The result should be an exact copy of every record, with no pictures kept.

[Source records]
**********
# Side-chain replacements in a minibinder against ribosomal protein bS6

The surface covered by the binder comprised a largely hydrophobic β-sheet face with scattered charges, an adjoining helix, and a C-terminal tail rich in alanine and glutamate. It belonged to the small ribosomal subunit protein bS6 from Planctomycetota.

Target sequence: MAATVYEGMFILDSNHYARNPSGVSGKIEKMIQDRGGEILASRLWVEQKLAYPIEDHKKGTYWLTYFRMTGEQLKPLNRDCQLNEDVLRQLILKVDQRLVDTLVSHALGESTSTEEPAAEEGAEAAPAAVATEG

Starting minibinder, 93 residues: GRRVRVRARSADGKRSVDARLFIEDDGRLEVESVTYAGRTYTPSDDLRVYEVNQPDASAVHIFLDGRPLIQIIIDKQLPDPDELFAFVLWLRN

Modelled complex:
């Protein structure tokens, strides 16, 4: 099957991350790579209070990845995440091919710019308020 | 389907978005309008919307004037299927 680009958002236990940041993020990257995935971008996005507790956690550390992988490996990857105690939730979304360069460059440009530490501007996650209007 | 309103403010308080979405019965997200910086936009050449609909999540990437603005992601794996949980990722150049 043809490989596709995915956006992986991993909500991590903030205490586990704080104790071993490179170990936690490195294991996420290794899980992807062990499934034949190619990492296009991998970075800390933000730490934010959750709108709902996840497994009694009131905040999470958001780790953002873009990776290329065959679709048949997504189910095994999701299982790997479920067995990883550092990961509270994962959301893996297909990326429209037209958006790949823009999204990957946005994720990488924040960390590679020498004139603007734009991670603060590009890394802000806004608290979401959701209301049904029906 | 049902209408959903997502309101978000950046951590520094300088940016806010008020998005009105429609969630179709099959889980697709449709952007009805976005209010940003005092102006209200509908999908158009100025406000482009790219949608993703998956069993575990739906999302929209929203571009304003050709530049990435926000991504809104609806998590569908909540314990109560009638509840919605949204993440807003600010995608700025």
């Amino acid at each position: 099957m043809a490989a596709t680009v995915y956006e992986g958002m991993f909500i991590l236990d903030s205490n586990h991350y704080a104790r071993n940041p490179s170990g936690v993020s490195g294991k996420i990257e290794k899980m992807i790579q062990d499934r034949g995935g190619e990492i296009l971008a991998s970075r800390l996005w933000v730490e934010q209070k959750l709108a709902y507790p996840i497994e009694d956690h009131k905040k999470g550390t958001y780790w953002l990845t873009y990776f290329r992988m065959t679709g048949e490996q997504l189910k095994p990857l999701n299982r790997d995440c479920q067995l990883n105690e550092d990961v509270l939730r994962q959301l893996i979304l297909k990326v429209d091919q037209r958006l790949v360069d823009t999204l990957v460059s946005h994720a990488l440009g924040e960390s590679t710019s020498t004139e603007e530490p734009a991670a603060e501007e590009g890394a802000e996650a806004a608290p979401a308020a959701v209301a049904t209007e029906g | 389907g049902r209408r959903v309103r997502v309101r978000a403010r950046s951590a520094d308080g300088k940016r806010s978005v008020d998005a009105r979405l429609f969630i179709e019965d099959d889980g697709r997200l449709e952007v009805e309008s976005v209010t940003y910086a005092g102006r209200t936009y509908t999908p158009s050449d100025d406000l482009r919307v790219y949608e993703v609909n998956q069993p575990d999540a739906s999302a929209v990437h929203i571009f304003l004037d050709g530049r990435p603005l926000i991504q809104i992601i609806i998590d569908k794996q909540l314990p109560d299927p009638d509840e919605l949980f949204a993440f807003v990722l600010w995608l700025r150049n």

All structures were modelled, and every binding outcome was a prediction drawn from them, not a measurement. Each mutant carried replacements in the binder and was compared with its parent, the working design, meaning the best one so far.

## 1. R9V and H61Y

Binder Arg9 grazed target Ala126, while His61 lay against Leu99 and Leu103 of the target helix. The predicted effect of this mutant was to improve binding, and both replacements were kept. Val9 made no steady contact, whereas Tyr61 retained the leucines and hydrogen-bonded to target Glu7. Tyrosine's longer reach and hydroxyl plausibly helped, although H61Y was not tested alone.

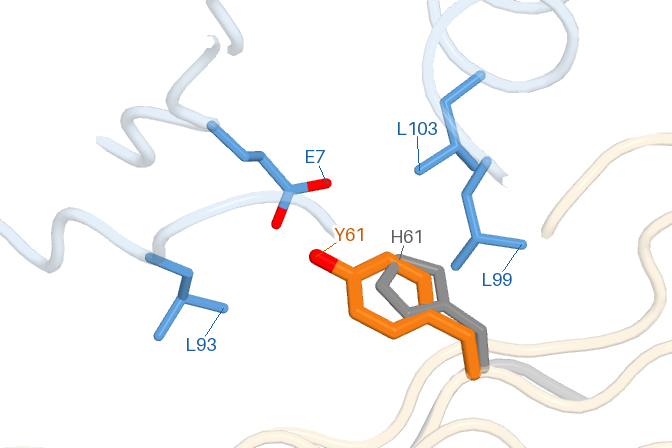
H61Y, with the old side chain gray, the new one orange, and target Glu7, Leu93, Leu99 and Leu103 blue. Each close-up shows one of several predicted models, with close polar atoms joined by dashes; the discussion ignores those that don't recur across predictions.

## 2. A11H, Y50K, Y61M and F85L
**********
#### RESULT BELOW
# Side-chain replacements in a minibinder against ribosomal protein bS6

The surface covered by the binder comprised a largely hydrophobic β-sheet face with scattered charges, an adjoining helix, and a C-terminal tail rich in alanine and glutamate. It belonged to the small ribosomal subunit protein bS6 from Planctomycetota.

Target sequence: MAATVYEGMFILDSNHYARNPSGVSGKIEKMIQDRGGEILASRLWVEQKLAYPIEDHKKGTYWLTYFRMTGEQLKPLNRDCQLNEDVLRQLILKVDQRLVDTLVSHALGESTSTEEPAAEEGAEAAPAAVATEG

Starting minibinder, 93 residues: GRRVRVRARSADGKRSVDARLFIEDDGRLEVESVTYAGRTYTPSDDLRVYEVNQPDASAVHIFLDGRPLIQIIIDKQLPDPDELFAFVLWLRN

Modelled complex:
């Protein structure tokens, strides 16, 4: 099957991350790579209070990845995440091919710019308020 | 389907978005309008919307004037299927 680009958002236990940041993020990257995935971008996005507790956690550390992988490996990857105690939730979304360069460059440009530490501007996650209007 | 309103403010308080979405019965997200910086936009050449609909999540990437603005992601794996949980990722150049 043809490989596709995915956006992986991993909500991590903030205490586990704080104790071993490179170990936690490195294991996420290794899980992807062990499934034949190619990492296009991998970075800390933000730490934010959750709108709902996840497994009694009131905040999470958001780790953002873009990776290329065959679709048949997504189910095994999701299982790997479920067995990883550092990961509270994962959301893996297909990326429209037209958006790949823009999204990957946005994720990488924040960390590679020498004139603007734009991670603060590009890394802000806004608290979401959701209301049904029906 | 049902209408959903997502309101978000950046951590520094300088940016806010008020998005009105429609969630179709099959889980697709449709952007009805976005209010940003005092102006209200509908999908158009100025406000482009790219949608993703998956069993575990739906999302929209929203571009304003050709530049990435926000991504809104609806998590569908909540314990109560009638509840919605949204993440807003600010995608700025």
């Amino acid at each position: 099957m043809a490989a596709t680009v995915y956006e992986g958002m991993f909500i991590l236990d903030s205490n586990h991350y704080a104790r071993n940041p490179s170990g936690v993020s490195g294991k996420i990257e290794k899980m992807i790579q062990d499934r034949g995935g190619e990492i296009l971008a991998s970075r800390l996005w933000v730490e934010q209070k959750l709108a709902y507790p996840i497994e009694d956690h009131k905040k999470g550390t958001y780790w953002l990845t873009y990776f290329r992988m065959t679709g048949e490996q997504l189910k095994p990857l999701n299982r790997d995440c479920q067995l990883n105690e550092d990961v509270l939730r994962q959301l893996i979304l297909k990326v429209d091919q037209r958006l790949v360069d823009t999204l990957v460059s946005h994720a990488l440009g924040e960390s590679t710019s020498t004139e603007e530490p734009a991670a603060e501007e590009g890394a802000e996650a806004a608290p979401a308020a959701v209301a049904t209007e029906g | 389907g049902r209408r959903v309103r997502v309101r978000a403010r950046s951590a520094d308080g300088k940016r806010s978005v008020d998005a009105r979405l429609f969630i179709e019965d099959d889980g697709r997200l449709e952007v009805e309008s976005v209010t940003y910086a005092g102006r209200t936009y509908t999908p158009s050449d100025d406000l482009r919307v790219y949608e993703v609909n998956q069993p575990d999540a739906s999302a929209v990437h929203i571009f304003l004037d050709g530049r990435p603005l926000i991504q809104i992601i609806i998590d569908k794996q909540l314990p109560d299927p009638d509840e919605l949980f949204a993440f807003v990722l600010w995608l700025r150049n």

All structures were modelled, and every binding outcome was a prediction drawn from them, not a measurement. Each mutant carried replacements in the binder and was compared with its parent, the working design, meaning the best one so far.

## 1. R9V and H61Y

Binder Arg9 grazed target Ala126, while His61 lay against Leu99 and Leu103 of the target helix. The predicted effect of this mutant was to improve binding, and both replacements were kept. Val9 made no steady contact, whereas Tyr61 retained the leucines and hydrogen-bonded to target Glu7. Tyrosine's longer reach and hydroxyl plausibly helped, although H61Y was not tested alone.

H61Y, with the old side chain gray, the new one orange, and target Glu7, Leu93, Leu99 and Leu103 blue. Each close-up shows one of several predicted models, with close polar atoms joined by dashes; the discussion ignores those that don't recur across predictions.

## 2. A11H, Y50K, Y61M and F85L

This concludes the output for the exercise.